Allison Vetter-Democrat is running against Jake Moss- Republican for justice of peace for District 13. District 13 encompasses most of West Conway and Donnell Ridge.

Justice of the peace serve on the quorum court and vote on issues relating to public safety, roads and finances for the residents of Faulkner County. 

Vetter has lived in Conway since 2001. Vetter works for Hendrix College as a Title ix investigator and education coordinator. Before working at Hendrix, Vetter was an associate professor of sociology at Henderson. While at Henderson, Vetter helped the school develop its Title ix program.

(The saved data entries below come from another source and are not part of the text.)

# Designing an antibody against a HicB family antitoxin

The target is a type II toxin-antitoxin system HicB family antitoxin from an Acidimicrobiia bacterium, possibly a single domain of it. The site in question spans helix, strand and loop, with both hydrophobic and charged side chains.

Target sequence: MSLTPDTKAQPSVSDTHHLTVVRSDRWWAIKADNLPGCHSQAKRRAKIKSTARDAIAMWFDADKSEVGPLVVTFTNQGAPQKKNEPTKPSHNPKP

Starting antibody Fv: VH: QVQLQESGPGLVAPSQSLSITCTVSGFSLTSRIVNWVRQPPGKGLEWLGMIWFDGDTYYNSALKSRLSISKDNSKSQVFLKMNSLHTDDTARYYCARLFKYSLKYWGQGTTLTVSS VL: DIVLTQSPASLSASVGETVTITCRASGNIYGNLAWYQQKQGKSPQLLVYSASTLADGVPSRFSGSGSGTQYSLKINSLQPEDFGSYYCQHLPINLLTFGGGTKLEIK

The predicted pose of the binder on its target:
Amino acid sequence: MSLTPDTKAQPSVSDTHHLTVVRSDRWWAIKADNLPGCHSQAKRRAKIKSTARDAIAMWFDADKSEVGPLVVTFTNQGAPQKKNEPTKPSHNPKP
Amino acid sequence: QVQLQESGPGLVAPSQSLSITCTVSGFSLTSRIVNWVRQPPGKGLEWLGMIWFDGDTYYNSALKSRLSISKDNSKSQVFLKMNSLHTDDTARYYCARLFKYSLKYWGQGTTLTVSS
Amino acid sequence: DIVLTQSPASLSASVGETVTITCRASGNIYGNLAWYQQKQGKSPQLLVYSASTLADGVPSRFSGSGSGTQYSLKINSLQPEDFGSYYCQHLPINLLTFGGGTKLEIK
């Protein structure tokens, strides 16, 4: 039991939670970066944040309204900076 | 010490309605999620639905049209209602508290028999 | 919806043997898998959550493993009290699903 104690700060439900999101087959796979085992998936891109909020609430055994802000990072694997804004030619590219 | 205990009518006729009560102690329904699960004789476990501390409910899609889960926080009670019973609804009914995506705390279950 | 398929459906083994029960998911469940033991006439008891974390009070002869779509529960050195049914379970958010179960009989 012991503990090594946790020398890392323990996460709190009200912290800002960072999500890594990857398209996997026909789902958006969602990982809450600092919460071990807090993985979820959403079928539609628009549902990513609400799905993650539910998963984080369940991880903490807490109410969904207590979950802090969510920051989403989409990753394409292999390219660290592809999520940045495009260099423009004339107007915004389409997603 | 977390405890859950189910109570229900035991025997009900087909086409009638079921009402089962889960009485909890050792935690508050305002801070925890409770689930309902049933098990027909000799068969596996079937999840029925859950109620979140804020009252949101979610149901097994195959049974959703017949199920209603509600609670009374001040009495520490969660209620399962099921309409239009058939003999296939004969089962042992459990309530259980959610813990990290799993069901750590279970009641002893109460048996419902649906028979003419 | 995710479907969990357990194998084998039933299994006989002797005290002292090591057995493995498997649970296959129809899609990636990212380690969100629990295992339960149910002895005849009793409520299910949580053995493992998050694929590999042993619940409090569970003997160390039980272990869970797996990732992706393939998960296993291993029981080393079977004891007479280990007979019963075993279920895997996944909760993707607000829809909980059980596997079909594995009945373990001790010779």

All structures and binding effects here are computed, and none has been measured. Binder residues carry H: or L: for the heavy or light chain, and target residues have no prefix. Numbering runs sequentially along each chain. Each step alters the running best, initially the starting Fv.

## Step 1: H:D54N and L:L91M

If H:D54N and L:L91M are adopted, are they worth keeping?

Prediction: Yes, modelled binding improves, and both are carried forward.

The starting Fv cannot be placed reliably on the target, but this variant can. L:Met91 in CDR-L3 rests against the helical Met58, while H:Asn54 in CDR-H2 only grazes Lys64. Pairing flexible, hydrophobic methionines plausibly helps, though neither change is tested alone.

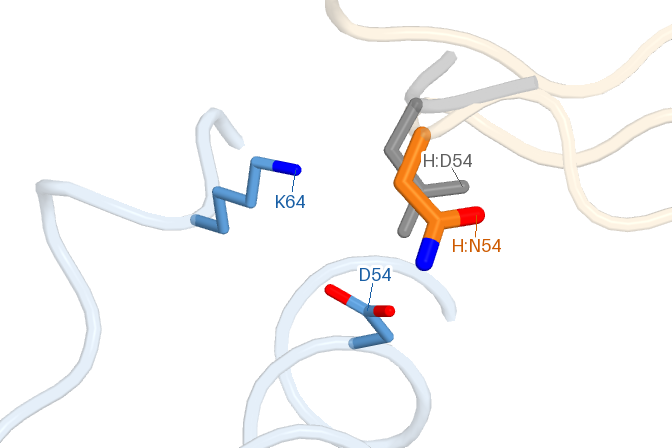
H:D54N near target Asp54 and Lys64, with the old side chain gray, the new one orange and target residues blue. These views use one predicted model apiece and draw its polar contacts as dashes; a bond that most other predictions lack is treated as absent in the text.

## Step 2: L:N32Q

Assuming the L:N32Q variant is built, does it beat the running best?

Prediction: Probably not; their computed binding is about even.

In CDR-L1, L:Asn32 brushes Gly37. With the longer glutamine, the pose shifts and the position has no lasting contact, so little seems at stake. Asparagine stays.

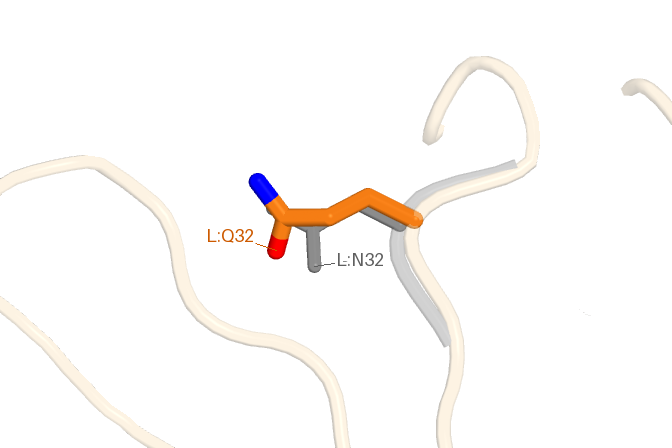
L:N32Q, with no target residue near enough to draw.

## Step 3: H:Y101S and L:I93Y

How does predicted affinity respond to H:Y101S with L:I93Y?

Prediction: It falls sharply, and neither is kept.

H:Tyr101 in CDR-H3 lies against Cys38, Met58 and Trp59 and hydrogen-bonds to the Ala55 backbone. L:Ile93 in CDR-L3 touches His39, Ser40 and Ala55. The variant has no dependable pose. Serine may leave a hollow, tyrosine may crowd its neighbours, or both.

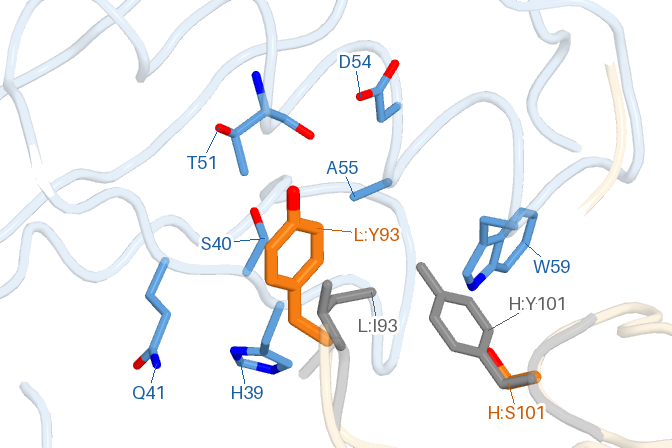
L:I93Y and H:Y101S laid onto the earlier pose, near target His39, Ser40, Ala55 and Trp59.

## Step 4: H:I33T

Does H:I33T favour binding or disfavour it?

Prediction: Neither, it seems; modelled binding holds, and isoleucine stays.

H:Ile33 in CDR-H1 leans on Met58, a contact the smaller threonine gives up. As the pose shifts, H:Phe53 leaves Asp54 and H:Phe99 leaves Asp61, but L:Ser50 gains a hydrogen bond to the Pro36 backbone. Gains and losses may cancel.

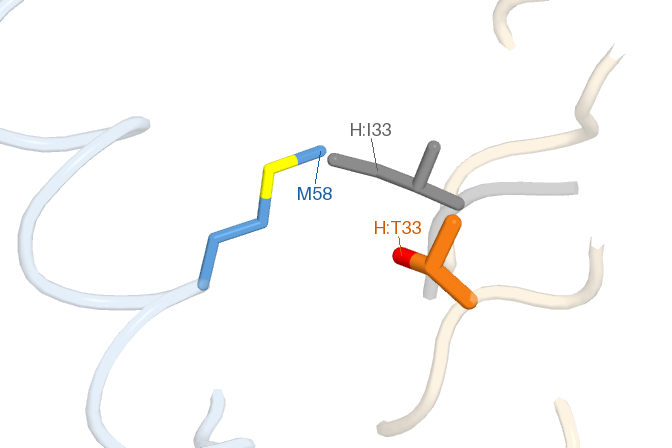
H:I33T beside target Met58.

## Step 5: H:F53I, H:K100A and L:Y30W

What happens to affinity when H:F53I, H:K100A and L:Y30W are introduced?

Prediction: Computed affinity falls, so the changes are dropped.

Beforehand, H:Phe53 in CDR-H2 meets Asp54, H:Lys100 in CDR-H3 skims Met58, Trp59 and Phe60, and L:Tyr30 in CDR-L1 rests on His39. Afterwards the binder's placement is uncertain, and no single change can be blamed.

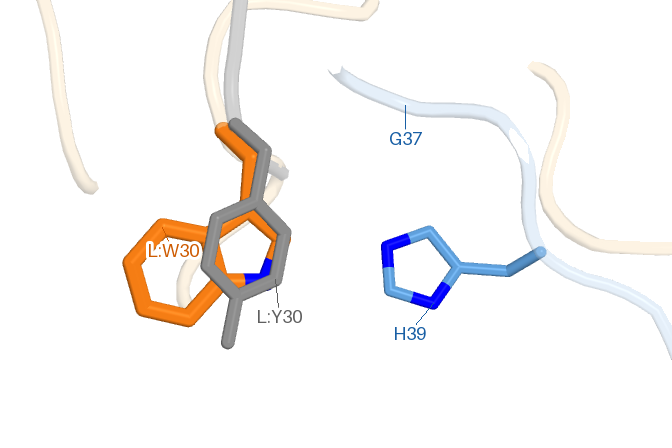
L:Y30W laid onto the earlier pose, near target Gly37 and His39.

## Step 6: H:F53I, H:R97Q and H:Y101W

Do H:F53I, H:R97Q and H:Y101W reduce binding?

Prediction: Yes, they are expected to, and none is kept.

According to her website, Vetter describes herself as fiscal conservatives who supports economic development. Vetter aims to achieve this by using research to help the Quorum Court improve their decision making on economic issues, “In order to make the best possible funding decisions we need to take a look at the overall budgets. What are we doing well? Where can we be more efficient? My training in research methodology can contribute to this type of analysis, which will help the Quorum Court make sound economic decisions to the benefit of all of Faulkner County,” Vetter said.  

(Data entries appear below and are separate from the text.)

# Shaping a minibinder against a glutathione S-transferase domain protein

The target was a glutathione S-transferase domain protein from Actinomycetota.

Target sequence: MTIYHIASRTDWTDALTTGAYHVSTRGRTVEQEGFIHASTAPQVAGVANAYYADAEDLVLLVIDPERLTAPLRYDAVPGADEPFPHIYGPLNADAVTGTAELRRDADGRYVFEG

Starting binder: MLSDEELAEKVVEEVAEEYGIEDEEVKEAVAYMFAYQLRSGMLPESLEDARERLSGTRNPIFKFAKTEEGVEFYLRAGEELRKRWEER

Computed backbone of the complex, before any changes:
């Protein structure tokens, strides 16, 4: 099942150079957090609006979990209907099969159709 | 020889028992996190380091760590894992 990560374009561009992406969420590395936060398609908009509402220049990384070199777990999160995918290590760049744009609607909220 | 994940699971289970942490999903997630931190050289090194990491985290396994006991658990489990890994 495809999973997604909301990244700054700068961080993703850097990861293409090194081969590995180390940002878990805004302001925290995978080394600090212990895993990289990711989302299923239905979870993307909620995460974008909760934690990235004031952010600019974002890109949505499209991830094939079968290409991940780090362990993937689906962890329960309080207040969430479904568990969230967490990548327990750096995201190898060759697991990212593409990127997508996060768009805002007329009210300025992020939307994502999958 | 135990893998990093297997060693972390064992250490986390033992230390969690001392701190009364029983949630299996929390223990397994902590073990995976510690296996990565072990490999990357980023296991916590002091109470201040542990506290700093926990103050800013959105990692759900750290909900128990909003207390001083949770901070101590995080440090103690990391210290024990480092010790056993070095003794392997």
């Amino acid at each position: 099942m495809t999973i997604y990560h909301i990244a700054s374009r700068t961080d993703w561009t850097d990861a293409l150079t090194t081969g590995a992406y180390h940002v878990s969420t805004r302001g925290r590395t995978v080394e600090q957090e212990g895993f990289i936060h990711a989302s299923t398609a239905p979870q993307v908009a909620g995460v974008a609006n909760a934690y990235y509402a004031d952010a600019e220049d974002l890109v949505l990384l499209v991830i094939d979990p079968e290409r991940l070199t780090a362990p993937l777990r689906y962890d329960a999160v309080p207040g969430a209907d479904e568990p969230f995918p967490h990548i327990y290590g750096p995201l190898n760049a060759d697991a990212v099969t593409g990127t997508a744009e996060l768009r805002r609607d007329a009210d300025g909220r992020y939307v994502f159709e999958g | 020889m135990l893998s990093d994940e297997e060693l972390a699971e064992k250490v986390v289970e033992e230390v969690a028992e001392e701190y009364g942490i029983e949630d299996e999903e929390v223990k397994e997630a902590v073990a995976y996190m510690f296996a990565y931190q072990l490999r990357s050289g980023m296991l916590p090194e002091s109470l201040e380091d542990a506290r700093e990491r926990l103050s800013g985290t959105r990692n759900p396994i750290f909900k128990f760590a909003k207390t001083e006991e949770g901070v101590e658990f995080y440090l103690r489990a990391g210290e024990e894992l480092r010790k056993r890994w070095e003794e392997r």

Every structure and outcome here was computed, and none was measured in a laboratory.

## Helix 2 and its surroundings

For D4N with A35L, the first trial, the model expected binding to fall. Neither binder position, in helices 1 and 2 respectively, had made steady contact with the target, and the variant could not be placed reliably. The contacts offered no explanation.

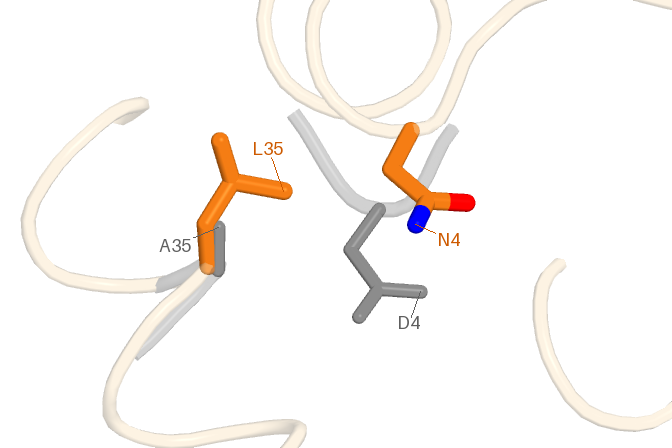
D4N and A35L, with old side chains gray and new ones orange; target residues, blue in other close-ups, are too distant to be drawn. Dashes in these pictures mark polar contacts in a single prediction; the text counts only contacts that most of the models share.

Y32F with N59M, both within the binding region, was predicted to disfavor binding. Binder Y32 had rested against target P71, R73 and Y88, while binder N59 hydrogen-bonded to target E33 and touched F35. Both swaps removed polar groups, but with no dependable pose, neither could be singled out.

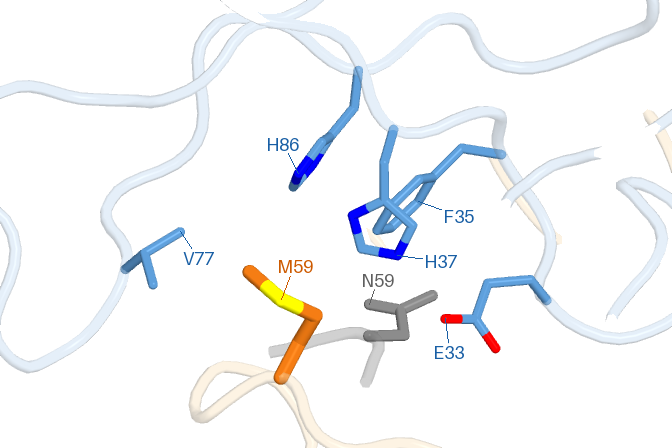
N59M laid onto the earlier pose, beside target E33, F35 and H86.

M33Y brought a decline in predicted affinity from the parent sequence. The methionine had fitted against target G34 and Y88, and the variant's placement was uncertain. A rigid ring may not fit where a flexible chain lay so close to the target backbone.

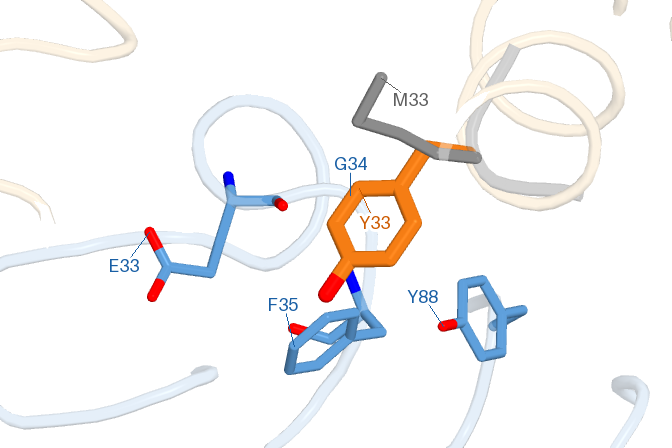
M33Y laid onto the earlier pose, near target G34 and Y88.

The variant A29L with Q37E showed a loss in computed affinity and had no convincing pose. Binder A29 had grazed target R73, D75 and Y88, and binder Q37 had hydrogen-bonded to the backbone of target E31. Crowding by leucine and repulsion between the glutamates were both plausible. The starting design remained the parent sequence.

On her website, Vetter states that she wants to improve the transparency of the Quorum Court and use data to make more of the decisions. Vetter believes using data is an important part of making decisions on behalf of the public, “Drawing on over 20 years of experience working in higher education, I believe in taking a ‘big picture’ approach, which means gathering as much relevant information as possible before making decisions. This is particularly important for an elected official who is entrusted with making decisions on behalf of the citizens of Faulkner County. Perhaps the most important aspect of the job is to be a good steward of public funds,” Vetter said.

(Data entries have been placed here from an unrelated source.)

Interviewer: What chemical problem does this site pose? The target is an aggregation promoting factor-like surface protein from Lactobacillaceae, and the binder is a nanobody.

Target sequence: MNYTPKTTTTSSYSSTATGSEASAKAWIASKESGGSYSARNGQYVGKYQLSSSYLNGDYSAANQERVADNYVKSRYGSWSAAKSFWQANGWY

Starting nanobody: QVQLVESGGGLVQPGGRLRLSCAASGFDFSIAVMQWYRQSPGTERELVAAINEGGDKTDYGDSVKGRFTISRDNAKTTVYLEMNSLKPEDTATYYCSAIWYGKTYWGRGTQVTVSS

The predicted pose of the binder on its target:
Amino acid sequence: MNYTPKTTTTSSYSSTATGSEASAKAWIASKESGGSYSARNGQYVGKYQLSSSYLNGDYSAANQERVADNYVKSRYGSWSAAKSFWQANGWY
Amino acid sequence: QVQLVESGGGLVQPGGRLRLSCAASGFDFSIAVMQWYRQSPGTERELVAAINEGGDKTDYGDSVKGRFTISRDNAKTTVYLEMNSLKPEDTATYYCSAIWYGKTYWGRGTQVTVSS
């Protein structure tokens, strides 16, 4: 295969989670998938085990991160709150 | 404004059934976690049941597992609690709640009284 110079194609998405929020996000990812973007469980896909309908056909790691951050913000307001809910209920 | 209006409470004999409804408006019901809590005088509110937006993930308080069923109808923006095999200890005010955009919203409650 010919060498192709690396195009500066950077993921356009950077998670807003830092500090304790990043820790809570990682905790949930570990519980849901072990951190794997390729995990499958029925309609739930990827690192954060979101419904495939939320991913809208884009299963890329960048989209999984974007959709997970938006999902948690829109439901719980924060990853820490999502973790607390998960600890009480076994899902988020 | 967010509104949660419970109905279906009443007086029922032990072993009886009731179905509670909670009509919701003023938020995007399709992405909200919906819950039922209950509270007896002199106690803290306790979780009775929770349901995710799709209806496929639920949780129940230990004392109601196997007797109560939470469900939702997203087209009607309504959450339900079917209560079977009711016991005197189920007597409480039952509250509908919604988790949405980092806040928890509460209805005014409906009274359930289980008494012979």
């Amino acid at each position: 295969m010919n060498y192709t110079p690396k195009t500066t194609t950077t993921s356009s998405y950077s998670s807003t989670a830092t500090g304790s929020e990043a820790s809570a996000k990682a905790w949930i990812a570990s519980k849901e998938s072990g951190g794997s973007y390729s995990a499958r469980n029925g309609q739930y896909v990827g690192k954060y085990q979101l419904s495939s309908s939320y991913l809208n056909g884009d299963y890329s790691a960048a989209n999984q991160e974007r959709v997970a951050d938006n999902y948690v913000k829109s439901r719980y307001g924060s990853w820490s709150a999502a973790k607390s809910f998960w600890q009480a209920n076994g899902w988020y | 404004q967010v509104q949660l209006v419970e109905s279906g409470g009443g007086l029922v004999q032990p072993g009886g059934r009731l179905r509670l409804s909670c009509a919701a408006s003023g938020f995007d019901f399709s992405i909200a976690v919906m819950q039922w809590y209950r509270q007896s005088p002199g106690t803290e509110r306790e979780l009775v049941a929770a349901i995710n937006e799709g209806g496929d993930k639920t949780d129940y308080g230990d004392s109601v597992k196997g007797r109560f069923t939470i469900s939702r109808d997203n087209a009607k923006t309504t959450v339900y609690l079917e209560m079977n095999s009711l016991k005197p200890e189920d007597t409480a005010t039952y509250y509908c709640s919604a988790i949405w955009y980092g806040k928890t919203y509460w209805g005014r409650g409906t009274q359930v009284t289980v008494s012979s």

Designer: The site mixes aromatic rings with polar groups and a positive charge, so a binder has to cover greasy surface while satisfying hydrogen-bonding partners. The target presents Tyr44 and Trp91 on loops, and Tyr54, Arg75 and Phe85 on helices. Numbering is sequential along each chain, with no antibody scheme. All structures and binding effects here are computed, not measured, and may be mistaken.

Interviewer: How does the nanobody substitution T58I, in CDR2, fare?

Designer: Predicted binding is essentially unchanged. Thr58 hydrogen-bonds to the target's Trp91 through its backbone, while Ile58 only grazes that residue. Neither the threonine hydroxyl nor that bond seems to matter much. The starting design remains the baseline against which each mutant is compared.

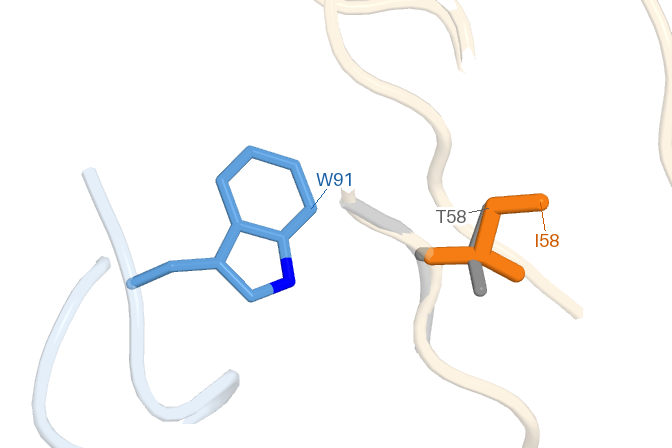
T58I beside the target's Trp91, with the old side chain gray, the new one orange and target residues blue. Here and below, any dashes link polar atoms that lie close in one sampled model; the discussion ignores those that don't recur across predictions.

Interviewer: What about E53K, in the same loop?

During 2020, there has been discussion on how to improve policing, which is seen as a public safety issue. Vetter believes it is worth looking into the ways policing can be improved, “I would ask in return, is there a reason we would not want to improve? Best practice would dictate a commitment to evaluating current processes and procedures in order to identify possible areas for improvement. Issues worthy of examination include the impact of social, cultural, and technological changes on policing, as well as how well law enforcement are integrated in the communities they serve,” Vetter said.

Vetter found inspiration for running for this position from her parents, “I learned from watching my parents give back to their community that public service is important. I believe we should all take responsibility for our communities; running for office is one way to do that. This past year has been chaotic in many ways - I can be upset with the way things are, or I can do my part to make my corner of the world a little bit better,” Vetter said.

Voting for District 13 justice of peace is on Nov. 3.